Cole pushed on the squirming beast, which just forced him closer to the deadly light. He could feel the heat from the twin suns where they baked a thin slice of the tunnel’s interior. The giant lizard strained for his neck, pawing at the sides of the tunnel to push forward.

It drove Cole’s head into the sun.

It felt like his hair was set on fire. His hood was still bunched around his neck, leaving his ears open for danger, but his scalp exposed. Cole tried to retract his head down into his shoulders, but this just let the lizard’s snapping jaws get closer to their prize.

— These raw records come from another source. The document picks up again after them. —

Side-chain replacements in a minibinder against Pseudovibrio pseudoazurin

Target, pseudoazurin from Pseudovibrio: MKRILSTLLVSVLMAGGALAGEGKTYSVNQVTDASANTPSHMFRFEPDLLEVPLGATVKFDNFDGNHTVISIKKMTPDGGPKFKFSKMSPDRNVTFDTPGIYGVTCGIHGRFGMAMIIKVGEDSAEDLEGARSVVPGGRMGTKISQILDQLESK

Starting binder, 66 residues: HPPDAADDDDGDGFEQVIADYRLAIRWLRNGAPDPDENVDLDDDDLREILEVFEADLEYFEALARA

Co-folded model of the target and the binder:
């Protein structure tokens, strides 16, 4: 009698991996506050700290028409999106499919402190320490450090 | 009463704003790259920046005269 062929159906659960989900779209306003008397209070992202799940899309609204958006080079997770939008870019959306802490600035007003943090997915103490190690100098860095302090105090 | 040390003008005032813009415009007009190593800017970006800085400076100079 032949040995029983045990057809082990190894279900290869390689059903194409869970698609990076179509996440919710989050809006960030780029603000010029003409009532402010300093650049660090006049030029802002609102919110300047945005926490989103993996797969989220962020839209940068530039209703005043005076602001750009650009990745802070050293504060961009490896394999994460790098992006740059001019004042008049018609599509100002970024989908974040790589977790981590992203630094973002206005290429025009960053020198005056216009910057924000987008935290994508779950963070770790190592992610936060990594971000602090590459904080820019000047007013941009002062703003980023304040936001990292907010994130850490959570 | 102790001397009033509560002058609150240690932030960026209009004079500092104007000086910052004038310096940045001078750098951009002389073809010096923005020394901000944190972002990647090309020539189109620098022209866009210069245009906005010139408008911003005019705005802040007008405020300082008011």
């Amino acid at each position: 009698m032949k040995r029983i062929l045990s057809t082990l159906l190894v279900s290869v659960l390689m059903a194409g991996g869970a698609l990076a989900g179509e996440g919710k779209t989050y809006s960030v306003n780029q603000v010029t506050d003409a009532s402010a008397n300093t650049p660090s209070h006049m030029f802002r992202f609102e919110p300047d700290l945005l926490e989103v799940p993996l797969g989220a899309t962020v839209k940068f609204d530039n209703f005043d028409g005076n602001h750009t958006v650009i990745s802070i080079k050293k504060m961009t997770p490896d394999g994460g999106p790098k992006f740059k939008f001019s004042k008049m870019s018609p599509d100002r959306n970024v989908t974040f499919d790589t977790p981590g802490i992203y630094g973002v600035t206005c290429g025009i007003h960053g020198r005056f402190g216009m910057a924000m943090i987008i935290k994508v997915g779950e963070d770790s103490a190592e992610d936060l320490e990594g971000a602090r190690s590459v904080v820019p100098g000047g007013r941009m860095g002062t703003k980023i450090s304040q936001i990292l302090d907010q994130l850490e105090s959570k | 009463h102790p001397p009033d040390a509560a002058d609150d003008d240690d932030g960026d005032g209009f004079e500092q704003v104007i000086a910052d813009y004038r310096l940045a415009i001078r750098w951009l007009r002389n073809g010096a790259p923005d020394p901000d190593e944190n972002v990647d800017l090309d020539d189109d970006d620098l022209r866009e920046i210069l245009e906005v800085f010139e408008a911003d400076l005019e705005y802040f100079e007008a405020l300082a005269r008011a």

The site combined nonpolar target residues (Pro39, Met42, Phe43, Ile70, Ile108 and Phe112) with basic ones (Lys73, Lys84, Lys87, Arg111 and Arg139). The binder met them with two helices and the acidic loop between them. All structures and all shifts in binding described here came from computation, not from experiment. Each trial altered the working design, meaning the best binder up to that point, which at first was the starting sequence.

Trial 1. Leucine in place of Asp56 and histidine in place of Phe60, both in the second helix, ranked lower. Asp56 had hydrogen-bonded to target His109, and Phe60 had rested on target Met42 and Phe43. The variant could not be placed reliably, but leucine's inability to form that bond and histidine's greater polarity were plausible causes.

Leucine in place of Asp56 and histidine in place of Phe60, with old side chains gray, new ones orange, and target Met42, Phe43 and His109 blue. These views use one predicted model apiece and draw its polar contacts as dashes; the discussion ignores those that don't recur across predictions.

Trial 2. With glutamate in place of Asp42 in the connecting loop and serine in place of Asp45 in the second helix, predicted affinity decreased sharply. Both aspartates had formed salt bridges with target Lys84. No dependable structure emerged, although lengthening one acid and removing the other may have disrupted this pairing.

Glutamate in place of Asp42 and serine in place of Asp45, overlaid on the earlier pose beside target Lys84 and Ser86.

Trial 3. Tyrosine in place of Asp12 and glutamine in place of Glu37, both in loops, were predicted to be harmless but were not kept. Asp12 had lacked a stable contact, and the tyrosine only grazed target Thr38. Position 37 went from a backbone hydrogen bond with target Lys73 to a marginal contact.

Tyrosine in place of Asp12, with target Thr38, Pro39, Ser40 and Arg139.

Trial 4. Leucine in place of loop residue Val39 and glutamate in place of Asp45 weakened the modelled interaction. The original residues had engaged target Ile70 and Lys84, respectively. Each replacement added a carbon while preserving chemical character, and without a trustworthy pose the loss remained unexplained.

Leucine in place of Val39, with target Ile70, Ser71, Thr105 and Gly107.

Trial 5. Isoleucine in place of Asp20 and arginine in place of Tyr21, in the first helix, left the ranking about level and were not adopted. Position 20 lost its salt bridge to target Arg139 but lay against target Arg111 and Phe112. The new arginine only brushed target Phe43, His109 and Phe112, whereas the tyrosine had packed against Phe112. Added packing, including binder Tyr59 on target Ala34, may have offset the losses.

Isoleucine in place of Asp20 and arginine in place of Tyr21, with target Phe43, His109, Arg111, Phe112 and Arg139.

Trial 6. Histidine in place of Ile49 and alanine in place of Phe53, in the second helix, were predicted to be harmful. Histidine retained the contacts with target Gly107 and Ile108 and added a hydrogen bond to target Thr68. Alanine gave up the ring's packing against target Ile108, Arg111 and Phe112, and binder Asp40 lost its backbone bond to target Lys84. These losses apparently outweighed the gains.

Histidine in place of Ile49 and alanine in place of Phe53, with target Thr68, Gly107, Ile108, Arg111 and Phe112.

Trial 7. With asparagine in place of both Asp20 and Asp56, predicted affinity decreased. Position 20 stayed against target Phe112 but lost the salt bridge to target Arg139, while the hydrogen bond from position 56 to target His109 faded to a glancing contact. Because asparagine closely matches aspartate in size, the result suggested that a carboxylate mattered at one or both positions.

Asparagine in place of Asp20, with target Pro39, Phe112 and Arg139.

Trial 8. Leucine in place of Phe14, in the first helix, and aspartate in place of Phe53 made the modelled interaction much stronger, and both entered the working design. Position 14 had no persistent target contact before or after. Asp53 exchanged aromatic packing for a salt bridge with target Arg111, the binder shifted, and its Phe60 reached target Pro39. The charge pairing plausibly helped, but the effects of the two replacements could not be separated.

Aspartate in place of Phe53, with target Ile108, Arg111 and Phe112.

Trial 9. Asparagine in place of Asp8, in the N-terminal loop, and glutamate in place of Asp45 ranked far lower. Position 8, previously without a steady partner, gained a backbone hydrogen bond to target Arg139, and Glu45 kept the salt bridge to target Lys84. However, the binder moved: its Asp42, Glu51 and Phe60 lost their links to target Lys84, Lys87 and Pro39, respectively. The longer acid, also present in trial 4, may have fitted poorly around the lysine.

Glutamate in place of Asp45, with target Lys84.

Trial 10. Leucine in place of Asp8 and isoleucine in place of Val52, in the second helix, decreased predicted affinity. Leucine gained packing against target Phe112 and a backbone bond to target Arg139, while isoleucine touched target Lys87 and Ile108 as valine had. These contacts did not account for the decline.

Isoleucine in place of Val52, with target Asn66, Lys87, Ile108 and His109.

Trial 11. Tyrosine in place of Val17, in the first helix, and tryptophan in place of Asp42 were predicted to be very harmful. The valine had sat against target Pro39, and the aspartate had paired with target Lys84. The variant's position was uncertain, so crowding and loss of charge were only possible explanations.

He had to save his scalp, no matter the cost. He stopped pushing on the lizard and threw his forearm across his neck, just as he pulled his head out of the light. The lizard bit down on it immediately, locking its jaw above his wrist—teeth grinding against bone.

Cole let out a feeble scream. He grabbed one of the beast’s arms, and with both hands, he lifted it over his head and out of the hole. The pain on his exposed flesh was intense, like some sort of toxin coursing through his arm, but the lizard had it worse. The thing hissed as it cooked, the white underbelly frying in the direct light. It tried to twist its back toward the rays, but Cole had its arm gripped tight; he moved the tender spot around even more.

The jaw finally loosened, its teeth sucking noisily out of Cole’s arm. He attempted to pull the wounded animal in by its leg, but the weight was too much, his own arm at too unusual an angle.

His prize slipped out of his grasp and fell down—into the direct sunlight.